A $50,000 donation given by popular forensic science novelist Patricia Cornwell last fall allowed UT's National Forensics Academy to award the first Patricia Cornwell Scholarship in May 2003.
"It's the biggest and only donation (the NFA has ever received)," said Jarrett Hallcox, NFA project manager. "It's going to allow us to branch out to areas that wouldn't otherwise be targeted."
The academy is a 10-week intensive training program that trains law enforcement agencies in evidence identification, collection, and preservation. It prepares crime scene investigators to recognize key elements and to improve the process of evidence recovery and submission.
Cornwell became interested in the NFA through her friendship with William Bass, a mentor who has helped her research her novels. Bass founded the NFA, otherwise known as the "body farm," more than 30 years ago.

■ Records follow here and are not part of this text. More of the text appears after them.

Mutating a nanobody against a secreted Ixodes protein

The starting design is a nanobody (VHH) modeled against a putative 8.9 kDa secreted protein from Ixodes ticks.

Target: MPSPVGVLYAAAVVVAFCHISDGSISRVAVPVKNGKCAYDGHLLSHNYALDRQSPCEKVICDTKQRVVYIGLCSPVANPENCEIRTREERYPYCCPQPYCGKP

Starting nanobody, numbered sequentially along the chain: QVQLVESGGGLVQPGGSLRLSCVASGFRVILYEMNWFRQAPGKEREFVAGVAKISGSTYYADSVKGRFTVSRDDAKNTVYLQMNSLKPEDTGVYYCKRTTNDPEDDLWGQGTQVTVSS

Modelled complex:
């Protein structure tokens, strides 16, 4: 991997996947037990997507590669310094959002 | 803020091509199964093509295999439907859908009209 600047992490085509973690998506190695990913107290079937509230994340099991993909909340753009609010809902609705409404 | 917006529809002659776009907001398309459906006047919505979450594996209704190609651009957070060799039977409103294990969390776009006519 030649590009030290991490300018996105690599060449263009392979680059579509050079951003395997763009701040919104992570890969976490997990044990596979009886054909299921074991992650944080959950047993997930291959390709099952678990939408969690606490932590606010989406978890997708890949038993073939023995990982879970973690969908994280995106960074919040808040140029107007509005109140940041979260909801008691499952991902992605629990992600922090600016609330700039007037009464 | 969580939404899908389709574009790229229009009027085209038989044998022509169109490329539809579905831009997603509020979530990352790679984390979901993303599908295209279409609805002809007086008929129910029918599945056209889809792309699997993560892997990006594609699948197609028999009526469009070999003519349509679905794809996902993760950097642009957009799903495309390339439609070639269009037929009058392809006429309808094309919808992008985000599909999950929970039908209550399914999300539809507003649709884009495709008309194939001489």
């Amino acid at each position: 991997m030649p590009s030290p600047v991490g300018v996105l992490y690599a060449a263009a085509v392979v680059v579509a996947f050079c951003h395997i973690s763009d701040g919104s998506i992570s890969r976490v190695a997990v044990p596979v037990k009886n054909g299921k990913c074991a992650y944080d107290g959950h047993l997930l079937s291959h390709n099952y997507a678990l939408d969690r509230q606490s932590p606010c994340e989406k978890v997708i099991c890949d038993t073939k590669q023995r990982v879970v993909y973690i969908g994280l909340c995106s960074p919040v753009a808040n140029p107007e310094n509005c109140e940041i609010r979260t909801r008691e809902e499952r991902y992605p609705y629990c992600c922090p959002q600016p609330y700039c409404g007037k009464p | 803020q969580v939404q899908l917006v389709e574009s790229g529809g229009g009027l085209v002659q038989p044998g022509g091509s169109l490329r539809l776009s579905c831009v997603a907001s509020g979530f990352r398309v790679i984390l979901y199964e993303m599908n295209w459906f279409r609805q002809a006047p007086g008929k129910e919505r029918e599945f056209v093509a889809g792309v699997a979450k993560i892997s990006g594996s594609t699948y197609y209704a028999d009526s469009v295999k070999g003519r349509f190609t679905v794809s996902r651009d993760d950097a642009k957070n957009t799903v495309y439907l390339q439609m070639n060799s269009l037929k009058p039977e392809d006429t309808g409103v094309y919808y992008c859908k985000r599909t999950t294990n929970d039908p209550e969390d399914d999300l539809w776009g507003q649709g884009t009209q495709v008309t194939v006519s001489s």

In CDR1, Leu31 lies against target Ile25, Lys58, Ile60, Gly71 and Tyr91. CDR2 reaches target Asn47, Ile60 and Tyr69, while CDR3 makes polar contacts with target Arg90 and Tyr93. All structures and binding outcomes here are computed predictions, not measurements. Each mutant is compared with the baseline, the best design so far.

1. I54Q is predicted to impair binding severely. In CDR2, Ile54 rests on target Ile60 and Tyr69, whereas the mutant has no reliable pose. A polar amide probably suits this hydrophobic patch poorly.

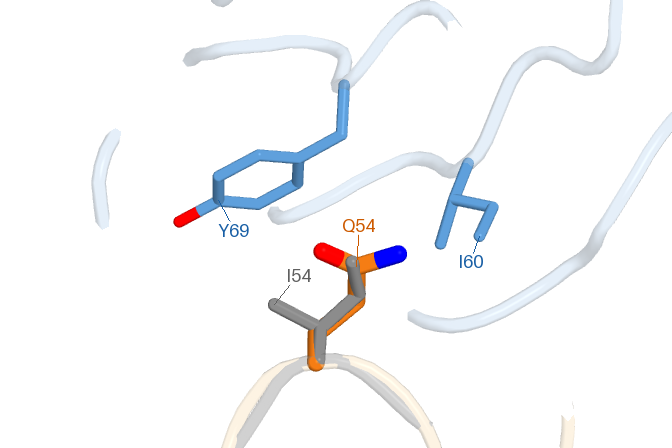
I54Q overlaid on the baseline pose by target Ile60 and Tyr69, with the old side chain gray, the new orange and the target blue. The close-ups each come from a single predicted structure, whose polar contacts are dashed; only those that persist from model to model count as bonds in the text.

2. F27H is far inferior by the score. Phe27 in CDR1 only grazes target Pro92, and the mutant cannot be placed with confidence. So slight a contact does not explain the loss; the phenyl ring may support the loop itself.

"About six months ago, Bass was coming over to teach one day when Cornwell, coincidentally, was here to research her new book about Jack the Ripper," said Mike Sullivan, director of the Law Enforcement Innovation Center at UT. "At the end of the presentation, she was really excited about our training program because it's the only one of its kind in the nation."
The university and Cornwell's staff organized a book signing for her latest thriller, "Portrait of a Killer: Jack the Ripper-Case Closed" at the Knoxville Convention Center last fall. Admission was $50 a person, which is unusual because book signings are usually free, said Sullivan.
"She announced that the proceeds from the admission and the royalties of the 100 books she sold there would be donated to the Law Enforcement Innovation Center," Sullivan said. "And she doubled the amount and gave $50,000 to us, and we established the Patricia Cornwell Scholarship."
The NFA was surprised by her generosity.
"I've been flabbergasted with her (Cornwell's) willingness to contribute ... and how down-to-earth she is," Hallcox said.
The first recipient of the scholarship graduated from the academy on July 11, 2003. Cpl. Cheryl A. Stanley, a 20-year veteran of the Gary (Indiana) Police Department, supervises the Crime Scene Investigations Unit in Gary.
The NFA runs three 10-week programs a year, with only 16 slots available per session. Trainees usually spend about 170 hours on in-class work and 220 hours on field practicum every session. Investigative crime scenarios studied include arson, vehicle explosions, corpse exhumation and homicide investigations.
Tuition and lodging, excluding food, cost $6,500. Many smaller police departments are unable to participate because of a lack of funding, Sullivan explained.
The NFA is a program within the LEIC, an agency of UT's Institute for Public Health. The academy is held at the Knoxville Police Department Training Academy and is open to all law enforcement agencies in the United States.